EXERCISE REQUIREMENTS:
Gather every line in the records below that contains the word "against".

RECORDS SUPPLIED Start Marker

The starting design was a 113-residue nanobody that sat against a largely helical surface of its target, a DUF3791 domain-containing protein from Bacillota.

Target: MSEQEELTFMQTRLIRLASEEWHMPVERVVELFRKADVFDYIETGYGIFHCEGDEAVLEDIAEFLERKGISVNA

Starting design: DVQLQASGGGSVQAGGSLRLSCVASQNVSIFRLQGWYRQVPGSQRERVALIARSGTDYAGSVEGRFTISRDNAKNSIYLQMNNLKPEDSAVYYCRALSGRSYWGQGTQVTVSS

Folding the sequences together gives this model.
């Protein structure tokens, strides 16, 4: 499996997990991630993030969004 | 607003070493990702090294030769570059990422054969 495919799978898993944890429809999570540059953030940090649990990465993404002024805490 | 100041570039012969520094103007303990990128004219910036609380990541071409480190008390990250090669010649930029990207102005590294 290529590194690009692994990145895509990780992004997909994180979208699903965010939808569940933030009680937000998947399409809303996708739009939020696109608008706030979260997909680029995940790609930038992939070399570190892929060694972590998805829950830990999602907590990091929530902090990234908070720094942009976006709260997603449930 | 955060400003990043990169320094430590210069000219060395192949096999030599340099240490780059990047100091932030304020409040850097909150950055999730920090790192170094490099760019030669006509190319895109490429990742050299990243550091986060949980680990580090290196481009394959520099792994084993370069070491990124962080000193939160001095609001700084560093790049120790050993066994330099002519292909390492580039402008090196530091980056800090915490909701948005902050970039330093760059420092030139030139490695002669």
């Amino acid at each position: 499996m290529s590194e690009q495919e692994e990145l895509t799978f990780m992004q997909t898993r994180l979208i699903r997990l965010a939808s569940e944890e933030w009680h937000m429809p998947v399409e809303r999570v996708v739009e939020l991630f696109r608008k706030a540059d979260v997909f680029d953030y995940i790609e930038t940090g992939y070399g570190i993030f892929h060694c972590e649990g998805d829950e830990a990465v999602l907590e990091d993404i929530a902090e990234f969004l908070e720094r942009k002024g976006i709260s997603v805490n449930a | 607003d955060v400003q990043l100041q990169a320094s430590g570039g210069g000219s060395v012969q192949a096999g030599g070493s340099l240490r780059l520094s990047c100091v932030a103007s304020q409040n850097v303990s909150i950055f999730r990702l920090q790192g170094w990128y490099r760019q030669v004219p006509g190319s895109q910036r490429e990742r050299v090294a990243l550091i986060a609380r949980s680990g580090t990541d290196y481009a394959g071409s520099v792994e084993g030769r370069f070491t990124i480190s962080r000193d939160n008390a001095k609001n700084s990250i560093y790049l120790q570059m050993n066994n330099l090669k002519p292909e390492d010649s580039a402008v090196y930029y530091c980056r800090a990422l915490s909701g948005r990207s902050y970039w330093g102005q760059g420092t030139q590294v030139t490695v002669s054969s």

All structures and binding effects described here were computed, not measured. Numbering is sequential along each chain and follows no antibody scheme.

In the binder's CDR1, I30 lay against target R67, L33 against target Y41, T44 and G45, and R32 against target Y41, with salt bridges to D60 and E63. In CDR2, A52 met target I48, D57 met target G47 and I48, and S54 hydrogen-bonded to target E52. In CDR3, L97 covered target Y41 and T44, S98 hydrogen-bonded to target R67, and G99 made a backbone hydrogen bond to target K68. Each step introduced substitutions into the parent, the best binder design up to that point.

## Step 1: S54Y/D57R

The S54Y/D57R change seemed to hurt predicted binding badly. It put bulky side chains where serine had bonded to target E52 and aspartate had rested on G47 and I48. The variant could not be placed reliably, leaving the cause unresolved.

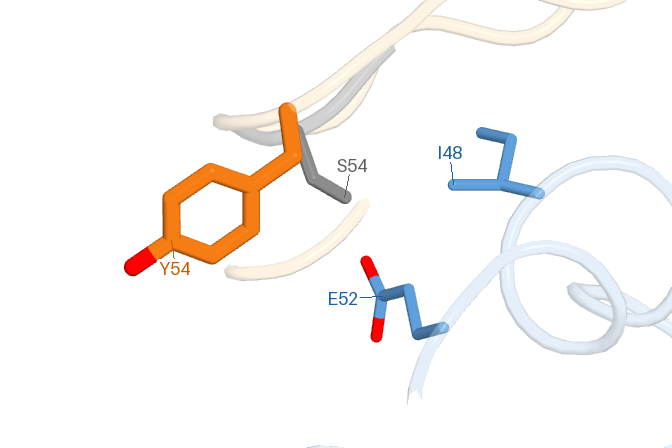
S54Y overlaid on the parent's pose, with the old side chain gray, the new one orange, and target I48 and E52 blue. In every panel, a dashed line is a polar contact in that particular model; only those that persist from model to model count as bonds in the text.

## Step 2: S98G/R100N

RECORDS SUPPLIED End Marker

SOLUTION FOR THIS TASK:
The starting design was a 113-residue nanobody that sat against a largely helical surface of its target, a DUF3791 domain-containing protein from Bacillota.
In the binder's CDR1, I30 lay against target R67, L33 against target Y41, T44 and G45, and R32 against target Y41, with salt bridges to D60 and E63. In CDR2, A52 met target I48, D57 met target G47 and I48, and S54 hydrogen-bonded to target E52. In CDR3, L97 covered target Y41 and T44, S98 hydrogen-bonded to target R67, and G99 made a backbone hydrogen bond to target K68. Each step introduced substitutions into the parent, the best binder design up to that point.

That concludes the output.